政策宣伝広報委員会だより
会員意見実態調査(1) 2紙で報道 医療機関の継承予定3割が「閉院」
2021.01.25
自身の医療機関の将来について「不安」が半数--。協会が昨年7月に実施した2020年会員意見実態調査結果で、地域医療を担う開業医の将来展望について、約半数が不安を抱いていることなどが明らかとなった。低診療報酬に加え、新型コロナ禍の影響が現れていると考えられる。本結果について神戸新聞としんぶん赤旗が報道した。今号から分野別に順次、調査結果を紹介する。
(結果の概要はこちら)
自分の医療機関の将来半数が「不安」
会員意見実態調査は、1988年より2年に1度、診療報酬改定の年に、会員の意見を広く把握し、協会活動に生かすために、医療・社会保障から政治・経済に至るまで、情勢に応じた質問で調査を行っている。
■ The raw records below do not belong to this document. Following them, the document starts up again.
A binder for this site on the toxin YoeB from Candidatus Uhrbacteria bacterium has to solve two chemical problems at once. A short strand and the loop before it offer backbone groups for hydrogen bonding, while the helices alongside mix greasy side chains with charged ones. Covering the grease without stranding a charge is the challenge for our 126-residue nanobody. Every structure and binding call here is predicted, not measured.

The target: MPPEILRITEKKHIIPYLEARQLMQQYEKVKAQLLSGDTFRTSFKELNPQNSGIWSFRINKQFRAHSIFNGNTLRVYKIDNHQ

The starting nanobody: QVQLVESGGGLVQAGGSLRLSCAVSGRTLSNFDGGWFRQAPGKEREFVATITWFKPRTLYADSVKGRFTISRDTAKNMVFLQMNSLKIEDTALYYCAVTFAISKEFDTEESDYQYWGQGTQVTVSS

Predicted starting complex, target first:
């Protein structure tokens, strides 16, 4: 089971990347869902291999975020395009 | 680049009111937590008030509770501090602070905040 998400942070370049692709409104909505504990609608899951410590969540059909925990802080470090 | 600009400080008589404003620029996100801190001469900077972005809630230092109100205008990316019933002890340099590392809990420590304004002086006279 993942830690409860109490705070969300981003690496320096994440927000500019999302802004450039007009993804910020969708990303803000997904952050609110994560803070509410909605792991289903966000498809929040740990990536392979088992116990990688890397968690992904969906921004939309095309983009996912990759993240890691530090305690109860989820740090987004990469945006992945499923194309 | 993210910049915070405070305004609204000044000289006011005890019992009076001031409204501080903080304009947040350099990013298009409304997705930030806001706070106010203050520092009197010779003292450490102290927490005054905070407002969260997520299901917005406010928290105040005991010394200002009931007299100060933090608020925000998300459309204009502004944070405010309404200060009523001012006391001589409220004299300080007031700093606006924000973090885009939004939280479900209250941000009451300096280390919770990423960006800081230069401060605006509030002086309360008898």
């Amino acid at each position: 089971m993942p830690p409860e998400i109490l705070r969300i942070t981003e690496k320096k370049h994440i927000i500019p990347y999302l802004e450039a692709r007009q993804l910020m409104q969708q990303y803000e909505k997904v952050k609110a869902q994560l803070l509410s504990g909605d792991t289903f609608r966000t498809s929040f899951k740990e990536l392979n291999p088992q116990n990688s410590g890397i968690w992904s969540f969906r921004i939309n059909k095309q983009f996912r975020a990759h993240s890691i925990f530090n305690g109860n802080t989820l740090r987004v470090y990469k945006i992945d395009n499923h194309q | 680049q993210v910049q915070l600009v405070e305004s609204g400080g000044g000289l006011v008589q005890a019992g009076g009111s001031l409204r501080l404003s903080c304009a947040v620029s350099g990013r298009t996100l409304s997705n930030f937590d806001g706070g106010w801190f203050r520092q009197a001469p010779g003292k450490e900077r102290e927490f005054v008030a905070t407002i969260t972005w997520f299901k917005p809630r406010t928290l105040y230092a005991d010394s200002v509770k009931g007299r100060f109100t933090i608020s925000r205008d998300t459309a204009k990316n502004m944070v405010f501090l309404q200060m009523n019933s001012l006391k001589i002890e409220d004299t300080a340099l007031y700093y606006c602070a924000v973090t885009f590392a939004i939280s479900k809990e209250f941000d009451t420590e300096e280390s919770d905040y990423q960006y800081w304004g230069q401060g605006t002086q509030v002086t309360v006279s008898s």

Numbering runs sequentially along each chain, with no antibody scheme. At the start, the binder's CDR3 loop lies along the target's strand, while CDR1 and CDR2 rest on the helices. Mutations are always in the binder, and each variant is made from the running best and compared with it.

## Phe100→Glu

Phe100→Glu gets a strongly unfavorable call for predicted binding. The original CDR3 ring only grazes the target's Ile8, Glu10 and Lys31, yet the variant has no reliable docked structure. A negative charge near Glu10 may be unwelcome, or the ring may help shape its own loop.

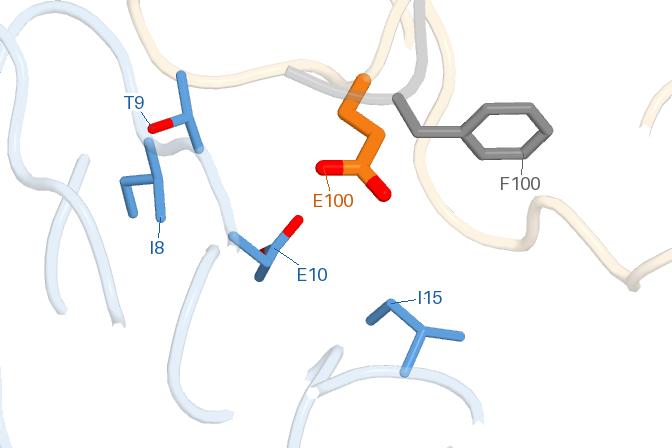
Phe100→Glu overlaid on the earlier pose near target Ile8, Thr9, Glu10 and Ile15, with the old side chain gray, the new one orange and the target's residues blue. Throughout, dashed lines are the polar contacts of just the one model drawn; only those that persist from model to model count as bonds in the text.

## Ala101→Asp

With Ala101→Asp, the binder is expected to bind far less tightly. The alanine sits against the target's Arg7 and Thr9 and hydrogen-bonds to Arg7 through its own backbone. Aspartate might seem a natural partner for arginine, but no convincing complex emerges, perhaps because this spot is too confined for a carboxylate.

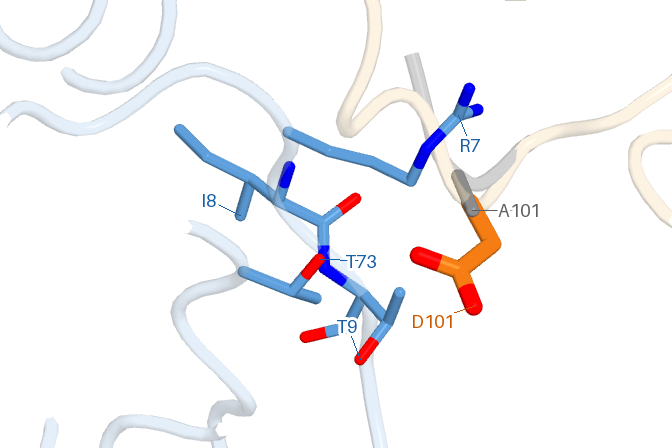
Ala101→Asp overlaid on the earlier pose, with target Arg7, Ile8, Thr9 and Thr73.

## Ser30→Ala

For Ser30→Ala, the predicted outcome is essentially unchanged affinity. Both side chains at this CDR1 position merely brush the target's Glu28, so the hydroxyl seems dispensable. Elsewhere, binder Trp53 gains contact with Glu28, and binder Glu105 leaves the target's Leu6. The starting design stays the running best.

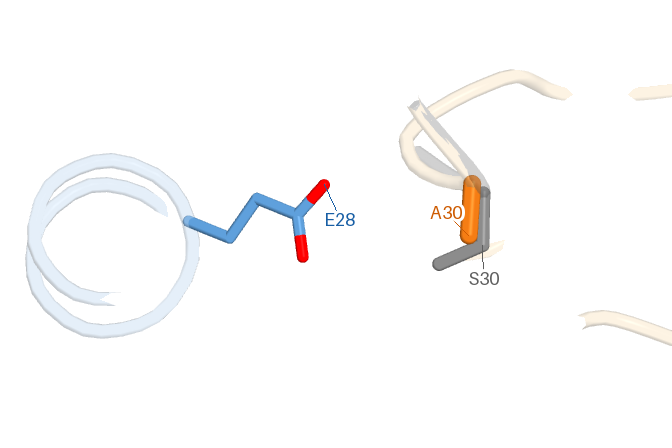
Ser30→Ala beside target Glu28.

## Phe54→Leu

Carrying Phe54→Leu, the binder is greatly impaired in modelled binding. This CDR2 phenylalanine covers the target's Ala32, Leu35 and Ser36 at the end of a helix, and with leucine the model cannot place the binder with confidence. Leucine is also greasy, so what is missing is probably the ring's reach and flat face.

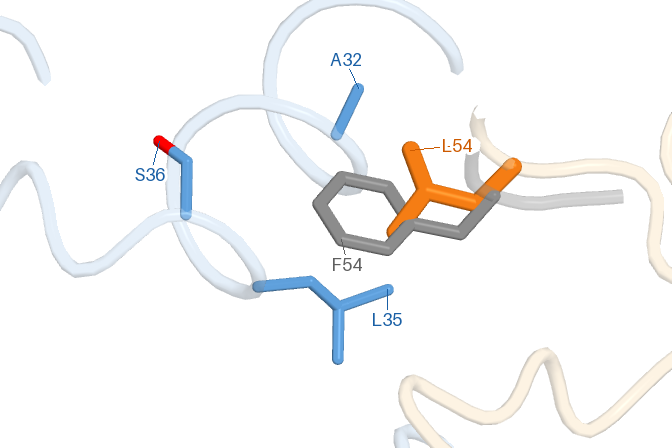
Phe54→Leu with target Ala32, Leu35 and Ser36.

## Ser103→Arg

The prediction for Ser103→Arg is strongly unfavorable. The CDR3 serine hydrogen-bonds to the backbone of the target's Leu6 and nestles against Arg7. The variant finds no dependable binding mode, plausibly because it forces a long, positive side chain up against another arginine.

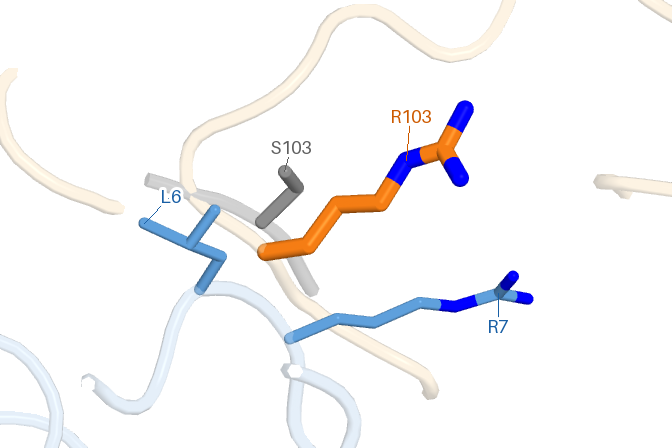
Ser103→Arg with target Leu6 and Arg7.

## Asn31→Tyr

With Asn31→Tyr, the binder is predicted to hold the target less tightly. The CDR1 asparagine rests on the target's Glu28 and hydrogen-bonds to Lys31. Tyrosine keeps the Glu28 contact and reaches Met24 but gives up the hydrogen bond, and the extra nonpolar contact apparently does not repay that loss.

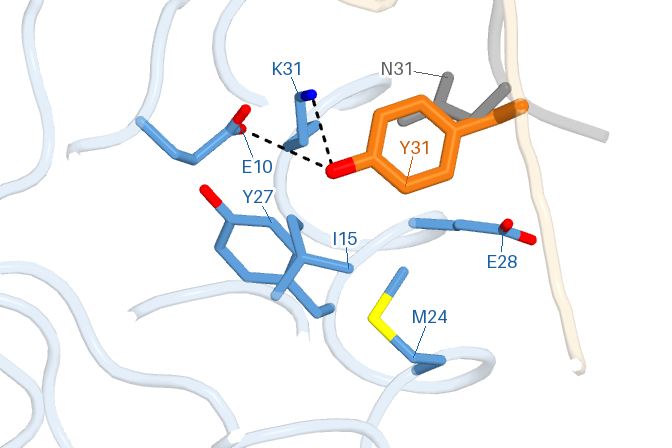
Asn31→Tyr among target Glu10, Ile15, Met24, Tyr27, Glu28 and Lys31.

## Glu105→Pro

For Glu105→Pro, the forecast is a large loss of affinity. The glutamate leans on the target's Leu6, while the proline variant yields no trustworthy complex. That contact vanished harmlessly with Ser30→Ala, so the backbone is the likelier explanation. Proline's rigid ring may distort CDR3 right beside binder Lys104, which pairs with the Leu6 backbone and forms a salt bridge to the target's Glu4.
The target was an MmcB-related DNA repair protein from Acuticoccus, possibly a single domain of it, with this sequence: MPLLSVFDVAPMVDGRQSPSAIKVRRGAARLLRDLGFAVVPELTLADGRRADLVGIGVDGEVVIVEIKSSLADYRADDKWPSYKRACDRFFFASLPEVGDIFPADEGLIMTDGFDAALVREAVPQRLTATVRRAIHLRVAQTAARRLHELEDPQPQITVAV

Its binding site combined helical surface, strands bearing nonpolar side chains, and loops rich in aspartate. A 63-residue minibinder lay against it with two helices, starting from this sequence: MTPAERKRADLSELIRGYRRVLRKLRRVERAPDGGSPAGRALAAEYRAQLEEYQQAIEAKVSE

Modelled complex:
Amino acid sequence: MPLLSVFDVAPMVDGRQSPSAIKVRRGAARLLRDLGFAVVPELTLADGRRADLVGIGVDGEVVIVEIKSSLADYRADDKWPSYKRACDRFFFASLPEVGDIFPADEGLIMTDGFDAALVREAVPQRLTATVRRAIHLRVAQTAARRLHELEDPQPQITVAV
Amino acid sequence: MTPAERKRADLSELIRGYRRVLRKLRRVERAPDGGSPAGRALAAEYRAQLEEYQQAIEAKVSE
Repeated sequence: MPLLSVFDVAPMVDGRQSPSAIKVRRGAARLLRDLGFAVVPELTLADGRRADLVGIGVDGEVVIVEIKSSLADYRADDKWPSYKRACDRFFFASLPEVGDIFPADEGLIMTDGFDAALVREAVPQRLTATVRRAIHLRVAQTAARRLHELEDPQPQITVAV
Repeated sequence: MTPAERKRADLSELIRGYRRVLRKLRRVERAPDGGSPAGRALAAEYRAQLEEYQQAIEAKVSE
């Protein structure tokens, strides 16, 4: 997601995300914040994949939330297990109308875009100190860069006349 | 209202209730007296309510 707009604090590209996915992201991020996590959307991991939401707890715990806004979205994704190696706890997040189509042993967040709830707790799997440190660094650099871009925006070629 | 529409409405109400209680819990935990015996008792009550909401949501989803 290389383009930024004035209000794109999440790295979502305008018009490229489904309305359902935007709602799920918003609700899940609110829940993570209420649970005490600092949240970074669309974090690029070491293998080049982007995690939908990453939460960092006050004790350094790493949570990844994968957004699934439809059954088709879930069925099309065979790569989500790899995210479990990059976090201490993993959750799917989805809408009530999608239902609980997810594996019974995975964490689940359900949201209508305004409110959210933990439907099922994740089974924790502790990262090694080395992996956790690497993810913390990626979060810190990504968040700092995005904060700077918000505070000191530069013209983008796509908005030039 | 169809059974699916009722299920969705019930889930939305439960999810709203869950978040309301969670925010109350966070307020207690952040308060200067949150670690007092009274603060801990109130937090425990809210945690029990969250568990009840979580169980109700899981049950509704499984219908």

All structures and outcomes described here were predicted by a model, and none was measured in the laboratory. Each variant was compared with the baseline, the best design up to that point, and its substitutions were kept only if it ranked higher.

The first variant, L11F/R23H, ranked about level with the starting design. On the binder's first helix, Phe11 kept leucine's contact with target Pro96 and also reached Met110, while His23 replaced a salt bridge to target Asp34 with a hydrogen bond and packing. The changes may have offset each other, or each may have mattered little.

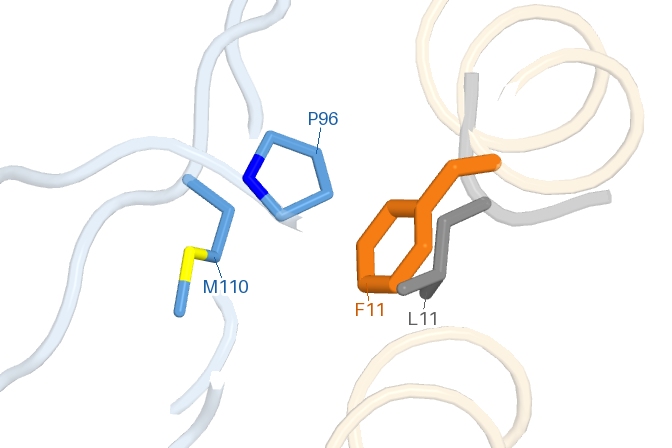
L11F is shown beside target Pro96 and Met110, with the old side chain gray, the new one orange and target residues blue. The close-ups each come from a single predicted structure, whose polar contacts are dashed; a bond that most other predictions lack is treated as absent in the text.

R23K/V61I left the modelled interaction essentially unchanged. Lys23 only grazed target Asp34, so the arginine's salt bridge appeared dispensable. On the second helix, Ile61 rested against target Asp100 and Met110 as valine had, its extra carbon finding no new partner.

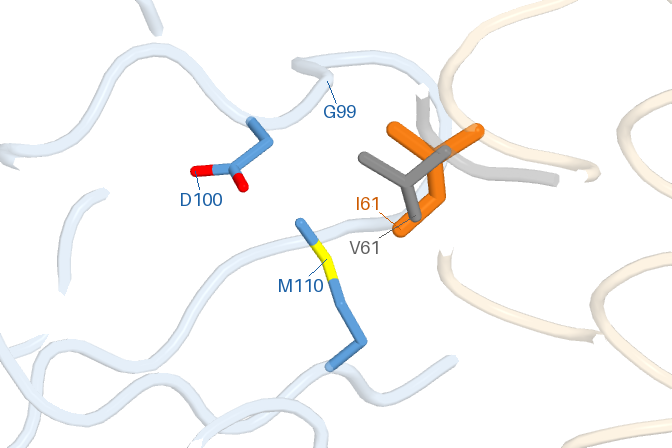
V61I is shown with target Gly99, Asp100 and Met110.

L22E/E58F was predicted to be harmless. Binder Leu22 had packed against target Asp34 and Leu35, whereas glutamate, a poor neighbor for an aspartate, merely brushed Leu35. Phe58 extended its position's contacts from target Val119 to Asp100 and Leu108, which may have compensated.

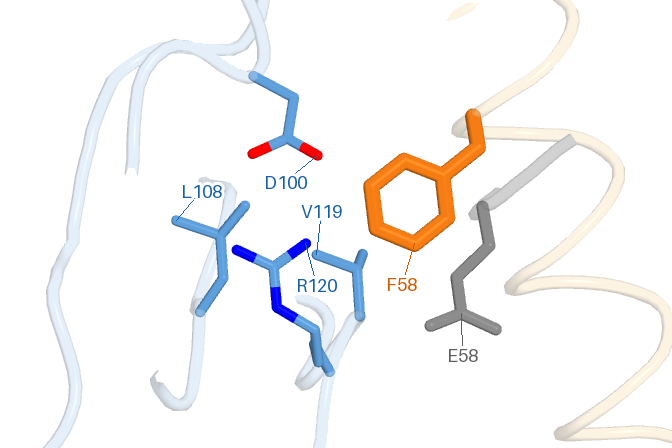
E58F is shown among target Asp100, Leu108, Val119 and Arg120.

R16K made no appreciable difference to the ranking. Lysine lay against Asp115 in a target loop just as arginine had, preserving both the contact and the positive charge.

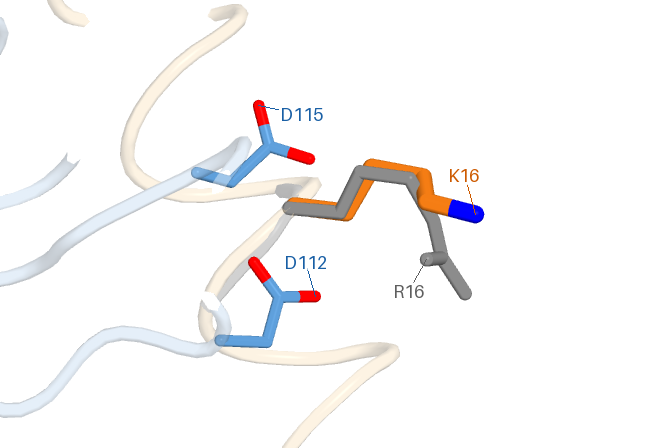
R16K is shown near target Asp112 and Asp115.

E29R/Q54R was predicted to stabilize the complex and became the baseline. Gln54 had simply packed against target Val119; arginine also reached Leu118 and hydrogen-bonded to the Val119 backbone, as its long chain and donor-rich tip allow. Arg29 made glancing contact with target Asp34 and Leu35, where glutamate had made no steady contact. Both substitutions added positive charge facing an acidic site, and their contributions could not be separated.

調査で「自分の医療機関の将来展望」について聞いたところ、「不安がある」が49.5%と約半数を占め、「分からない」が28.8%、「大丈夫」が15.8%となった(図1)。「不安がある」の割合は2年前の44.2%から5ポイント上昇しており、新型コロナ感染拡大が強く影響したと考えられる。
医科・歯科別では、「不安がある」と回答した比率が医科は47.0%に対し、歯科は55.4%と歯科の方が高く、低診療報酬と深刻な受診抑制が続く歯科会員に医療機関の不安が強いことがうかがわれる。
会員意見実態調査結果(1)「開業医の将来展望」
「明るい」わずか2.5%
「開業医一般の将来展望」については、「暗い」が46.8%、「どちらともいえない」が45.5%を占め、「明るい」はわずか2.5%だった。この項目でも前回調査から「暗い」が9ポイント高くなり、「明るい」が5ポイント低くなっており(図2)、新型コロナ禍により将来を悲観する会員が増加していることがうかがわれる。
継承予定「閉院」3割地域医療の空白懸念
「自分の医療機関の継承について」は、「閉院する予定」が31.0%と最も多く、「親族に継承する予定」が30.8%、「親族以外の第三者に継承する予定」が11.0%、「他の医療機関等へ事業売却する予定」が7.0%と続く(図3)。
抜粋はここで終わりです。